ENTRIES SUPPLIED Block Start
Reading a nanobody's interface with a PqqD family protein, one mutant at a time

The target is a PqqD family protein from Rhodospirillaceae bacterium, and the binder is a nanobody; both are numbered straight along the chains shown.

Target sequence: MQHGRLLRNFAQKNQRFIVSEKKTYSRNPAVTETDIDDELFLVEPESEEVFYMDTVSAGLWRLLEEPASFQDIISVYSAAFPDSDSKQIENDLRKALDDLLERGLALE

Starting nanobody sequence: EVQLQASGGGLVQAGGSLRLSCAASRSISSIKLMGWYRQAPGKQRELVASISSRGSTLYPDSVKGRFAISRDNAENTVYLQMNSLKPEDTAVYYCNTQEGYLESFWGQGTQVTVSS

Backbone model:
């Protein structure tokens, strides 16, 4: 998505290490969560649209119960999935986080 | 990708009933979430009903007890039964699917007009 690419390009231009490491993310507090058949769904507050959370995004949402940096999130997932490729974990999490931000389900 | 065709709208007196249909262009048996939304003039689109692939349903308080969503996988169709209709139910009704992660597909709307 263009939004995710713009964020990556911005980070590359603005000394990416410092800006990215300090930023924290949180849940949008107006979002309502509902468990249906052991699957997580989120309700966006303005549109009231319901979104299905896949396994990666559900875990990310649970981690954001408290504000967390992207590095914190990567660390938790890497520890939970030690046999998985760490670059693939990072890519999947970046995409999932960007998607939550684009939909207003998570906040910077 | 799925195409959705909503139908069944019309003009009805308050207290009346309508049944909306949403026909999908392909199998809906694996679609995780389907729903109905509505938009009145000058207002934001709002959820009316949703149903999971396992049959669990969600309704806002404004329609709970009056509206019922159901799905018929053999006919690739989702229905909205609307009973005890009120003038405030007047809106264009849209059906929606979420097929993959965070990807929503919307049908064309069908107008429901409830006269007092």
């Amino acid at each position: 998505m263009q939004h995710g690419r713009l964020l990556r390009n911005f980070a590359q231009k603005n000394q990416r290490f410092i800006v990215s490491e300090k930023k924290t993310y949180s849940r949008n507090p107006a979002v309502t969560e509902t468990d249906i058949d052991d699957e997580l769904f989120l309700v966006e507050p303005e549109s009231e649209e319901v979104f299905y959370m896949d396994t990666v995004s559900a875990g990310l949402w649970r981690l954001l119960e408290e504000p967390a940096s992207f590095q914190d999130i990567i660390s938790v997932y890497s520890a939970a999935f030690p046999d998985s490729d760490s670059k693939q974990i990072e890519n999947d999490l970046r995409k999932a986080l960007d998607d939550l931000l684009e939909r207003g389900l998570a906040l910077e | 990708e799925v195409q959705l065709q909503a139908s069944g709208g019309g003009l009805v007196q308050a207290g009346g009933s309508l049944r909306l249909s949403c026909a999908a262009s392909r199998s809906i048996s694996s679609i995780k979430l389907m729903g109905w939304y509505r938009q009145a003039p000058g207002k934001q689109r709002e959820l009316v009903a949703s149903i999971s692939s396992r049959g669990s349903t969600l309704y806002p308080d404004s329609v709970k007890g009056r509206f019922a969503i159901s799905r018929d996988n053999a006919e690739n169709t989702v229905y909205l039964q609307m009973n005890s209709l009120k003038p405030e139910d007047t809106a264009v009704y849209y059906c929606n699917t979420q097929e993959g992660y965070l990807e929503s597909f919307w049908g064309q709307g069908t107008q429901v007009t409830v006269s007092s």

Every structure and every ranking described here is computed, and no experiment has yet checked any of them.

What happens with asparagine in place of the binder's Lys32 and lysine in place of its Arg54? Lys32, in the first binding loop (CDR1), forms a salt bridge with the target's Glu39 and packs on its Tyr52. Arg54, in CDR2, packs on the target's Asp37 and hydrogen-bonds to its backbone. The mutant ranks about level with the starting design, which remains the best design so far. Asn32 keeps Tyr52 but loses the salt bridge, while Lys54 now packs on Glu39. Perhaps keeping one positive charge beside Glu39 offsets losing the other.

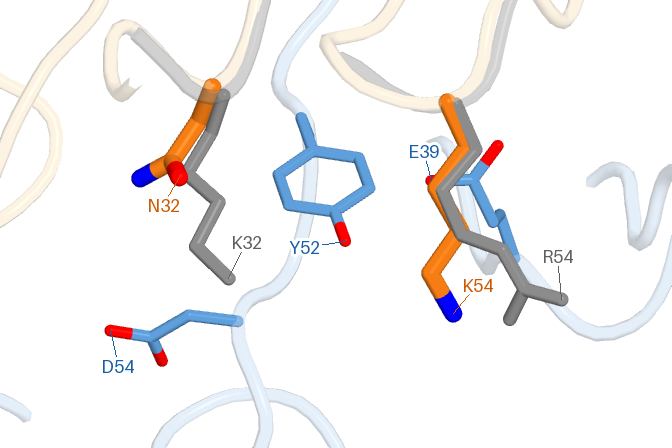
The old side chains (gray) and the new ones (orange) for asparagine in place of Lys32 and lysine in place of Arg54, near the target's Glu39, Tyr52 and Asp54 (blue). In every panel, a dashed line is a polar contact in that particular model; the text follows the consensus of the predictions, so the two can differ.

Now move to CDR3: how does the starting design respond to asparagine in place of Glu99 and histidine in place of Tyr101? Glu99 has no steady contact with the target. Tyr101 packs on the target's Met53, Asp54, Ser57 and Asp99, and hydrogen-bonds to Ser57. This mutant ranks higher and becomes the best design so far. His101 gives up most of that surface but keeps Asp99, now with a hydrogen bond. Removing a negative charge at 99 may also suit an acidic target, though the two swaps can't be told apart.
ENTRIES SUPPLIED Block End
ENTRIES SUPPLIED Block Start
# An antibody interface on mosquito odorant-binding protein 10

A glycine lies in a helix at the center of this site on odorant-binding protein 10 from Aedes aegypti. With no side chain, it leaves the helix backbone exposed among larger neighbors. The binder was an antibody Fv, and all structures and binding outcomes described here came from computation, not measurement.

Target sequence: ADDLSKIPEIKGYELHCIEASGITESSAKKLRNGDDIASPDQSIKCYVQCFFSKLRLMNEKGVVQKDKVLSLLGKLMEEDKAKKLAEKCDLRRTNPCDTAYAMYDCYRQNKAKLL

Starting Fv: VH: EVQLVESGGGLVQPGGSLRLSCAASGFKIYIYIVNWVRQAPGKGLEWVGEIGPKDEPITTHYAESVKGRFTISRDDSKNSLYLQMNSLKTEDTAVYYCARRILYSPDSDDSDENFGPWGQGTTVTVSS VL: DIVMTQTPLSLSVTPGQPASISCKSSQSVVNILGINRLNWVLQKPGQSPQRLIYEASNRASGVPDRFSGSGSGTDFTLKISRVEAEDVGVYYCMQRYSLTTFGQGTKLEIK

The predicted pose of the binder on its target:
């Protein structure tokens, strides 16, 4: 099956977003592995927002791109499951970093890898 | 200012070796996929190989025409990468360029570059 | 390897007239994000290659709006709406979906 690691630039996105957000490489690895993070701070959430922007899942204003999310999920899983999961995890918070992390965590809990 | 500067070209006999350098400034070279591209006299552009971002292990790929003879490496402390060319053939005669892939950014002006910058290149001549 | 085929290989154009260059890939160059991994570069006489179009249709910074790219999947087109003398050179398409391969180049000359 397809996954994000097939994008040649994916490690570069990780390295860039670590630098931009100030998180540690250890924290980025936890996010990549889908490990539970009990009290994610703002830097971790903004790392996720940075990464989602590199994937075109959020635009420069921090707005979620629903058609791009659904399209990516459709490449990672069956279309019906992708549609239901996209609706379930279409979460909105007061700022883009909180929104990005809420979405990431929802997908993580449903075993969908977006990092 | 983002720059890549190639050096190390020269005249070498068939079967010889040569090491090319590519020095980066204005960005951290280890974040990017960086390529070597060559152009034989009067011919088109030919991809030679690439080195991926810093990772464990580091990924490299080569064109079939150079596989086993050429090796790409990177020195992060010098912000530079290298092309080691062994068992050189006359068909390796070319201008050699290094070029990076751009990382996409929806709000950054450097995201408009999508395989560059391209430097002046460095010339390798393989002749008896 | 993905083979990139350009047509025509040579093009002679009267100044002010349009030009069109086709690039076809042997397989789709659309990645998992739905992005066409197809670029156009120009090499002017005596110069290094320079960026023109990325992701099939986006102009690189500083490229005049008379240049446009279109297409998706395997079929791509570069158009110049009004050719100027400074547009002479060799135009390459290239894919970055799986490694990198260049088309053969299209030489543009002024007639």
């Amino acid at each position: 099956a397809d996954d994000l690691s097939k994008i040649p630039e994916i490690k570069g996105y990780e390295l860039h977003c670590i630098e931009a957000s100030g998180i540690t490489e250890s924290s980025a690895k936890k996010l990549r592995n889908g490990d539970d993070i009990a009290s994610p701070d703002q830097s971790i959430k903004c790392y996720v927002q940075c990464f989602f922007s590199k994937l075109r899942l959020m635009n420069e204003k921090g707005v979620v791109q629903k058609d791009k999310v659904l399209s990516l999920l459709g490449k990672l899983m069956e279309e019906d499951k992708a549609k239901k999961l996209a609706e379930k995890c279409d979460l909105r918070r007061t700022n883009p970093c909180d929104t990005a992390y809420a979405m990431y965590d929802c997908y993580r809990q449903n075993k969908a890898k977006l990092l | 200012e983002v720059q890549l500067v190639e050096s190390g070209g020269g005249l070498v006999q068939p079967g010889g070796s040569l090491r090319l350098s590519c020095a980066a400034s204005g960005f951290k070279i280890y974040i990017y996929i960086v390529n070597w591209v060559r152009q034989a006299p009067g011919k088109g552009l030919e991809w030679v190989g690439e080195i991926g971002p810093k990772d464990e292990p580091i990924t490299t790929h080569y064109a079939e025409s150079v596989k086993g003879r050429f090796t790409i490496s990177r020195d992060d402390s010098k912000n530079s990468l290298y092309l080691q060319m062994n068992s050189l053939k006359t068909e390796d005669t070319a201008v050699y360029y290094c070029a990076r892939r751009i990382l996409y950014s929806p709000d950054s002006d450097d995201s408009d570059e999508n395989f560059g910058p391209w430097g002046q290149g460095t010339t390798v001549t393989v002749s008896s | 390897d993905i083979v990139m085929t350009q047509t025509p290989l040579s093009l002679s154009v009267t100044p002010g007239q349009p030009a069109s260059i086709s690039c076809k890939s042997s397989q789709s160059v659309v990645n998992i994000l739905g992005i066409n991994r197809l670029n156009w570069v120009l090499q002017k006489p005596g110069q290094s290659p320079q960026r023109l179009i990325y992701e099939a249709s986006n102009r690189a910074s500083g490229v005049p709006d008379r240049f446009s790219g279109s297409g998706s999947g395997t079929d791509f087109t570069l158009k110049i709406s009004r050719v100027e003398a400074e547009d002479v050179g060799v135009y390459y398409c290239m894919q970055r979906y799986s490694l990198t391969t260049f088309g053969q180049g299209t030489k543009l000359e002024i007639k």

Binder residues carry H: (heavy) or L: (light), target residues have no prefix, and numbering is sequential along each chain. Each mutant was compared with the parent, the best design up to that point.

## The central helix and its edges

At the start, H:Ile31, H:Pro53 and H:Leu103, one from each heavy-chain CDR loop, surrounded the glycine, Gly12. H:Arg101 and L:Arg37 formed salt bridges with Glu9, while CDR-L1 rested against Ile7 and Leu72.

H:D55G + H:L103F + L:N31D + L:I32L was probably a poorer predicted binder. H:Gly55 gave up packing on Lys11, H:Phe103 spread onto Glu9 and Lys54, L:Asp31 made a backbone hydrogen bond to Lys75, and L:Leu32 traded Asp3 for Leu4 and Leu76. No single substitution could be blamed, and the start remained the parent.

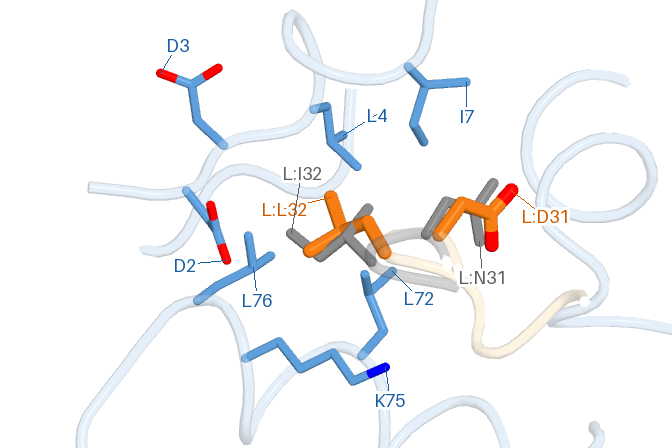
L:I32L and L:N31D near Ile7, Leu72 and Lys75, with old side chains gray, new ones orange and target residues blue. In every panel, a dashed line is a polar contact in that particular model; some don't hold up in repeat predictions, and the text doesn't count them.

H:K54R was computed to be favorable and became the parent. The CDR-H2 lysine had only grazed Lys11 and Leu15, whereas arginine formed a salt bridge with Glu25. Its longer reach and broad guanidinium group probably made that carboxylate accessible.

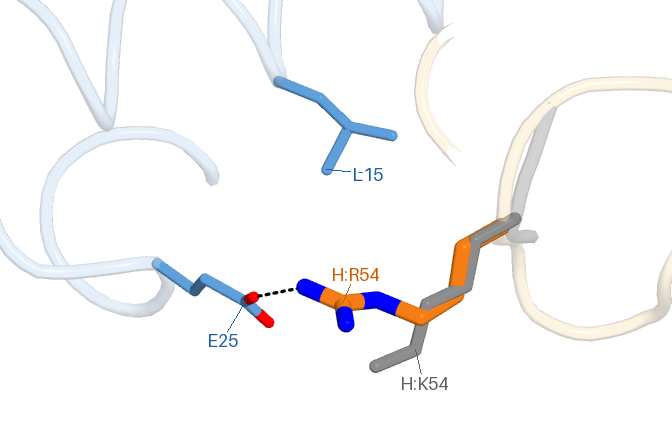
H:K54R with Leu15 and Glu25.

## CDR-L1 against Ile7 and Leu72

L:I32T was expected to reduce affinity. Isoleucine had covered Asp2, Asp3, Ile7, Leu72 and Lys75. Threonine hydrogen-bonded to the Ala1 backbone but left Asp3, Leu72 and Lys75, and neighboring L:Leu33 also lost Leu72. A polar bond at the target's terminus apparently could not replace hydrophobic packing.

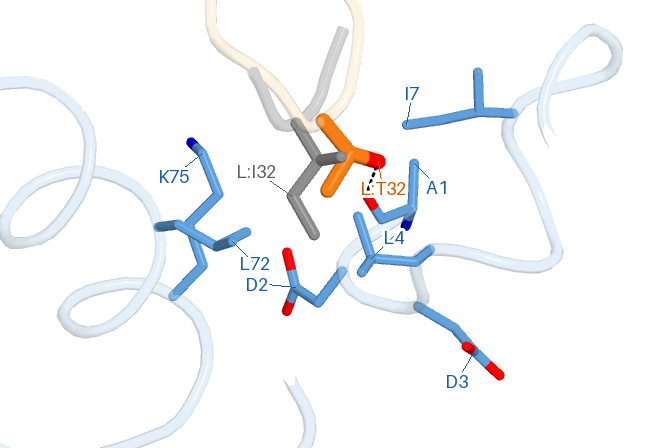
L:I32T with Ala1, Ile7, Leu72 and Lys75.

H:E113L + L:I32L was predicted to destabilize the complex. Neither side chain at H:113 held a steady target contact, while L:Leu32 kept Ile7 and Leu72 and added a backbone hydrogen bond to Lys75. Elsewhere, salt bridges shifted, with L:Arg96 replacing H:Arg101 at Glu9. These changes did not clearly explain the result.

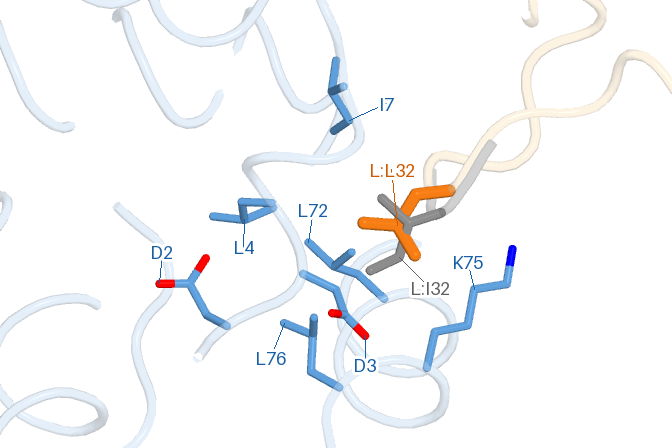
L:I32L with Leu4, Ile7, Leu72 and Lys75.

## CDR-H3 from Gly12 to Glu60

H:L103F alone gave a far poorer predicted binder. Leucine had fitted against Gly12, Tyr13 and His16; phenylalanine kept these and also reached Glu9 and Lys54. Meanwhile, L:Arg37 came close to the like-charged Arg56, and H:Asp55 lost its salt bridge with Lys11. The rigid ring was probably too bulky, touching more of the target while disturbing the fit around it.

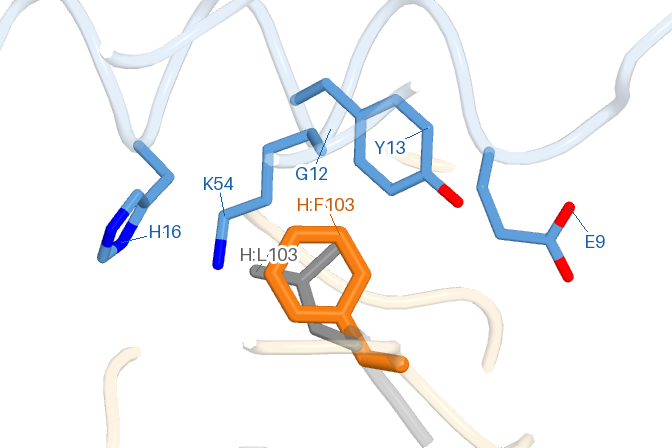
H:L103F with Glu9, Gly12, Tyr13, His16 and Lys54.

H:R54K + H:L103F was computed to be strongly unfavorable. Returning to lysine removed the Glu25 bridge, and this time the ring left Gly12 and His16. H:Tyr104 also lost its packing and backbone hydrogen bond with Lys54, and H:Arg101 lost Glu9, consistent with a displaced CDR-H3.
ENTRIES SUPPLIED Block End
▸ **WHAT TO PRODUCE**: Pull out every line of the records above that contains the word "probably".

▸ **TASK RESPONSE**:
H:D55G + H:L103F + L:N31D + L:I32L was probably a poorer predicted binder. H:Gly55 gave up packing on Lys11, H:Phe103 spread onto Glu9 and Lys54, L:Asp31 made a backbone hydrogen bond to Lys75, and L:Leu32 traded Asp3 for Leu4 and Leu76. No single substitution could be blamed, and the start remained the parent.
H:K54R was computed to be favorable and became the parent. The CDR-H2 lysine had only grazed Lys11 and Leu15, whereas arginine formed a salt bridge with Glu25. Its longer reach and broad guanidinium group probably made that carboxylate accessible.
H:L103F alone gave a far poorer predicted binder. Leucine had fitted against Gly12, Tyr13 and His16; phenylalanine kept these and also reached Glu9 and Lys54. Meanwhile, L:Arg37 came close to the like-charged Arg56, and H:Asp55 lost its salt bridge with Lys11. The rigid ring was probably too bulky, touching more of the target while disturbing the fit around it.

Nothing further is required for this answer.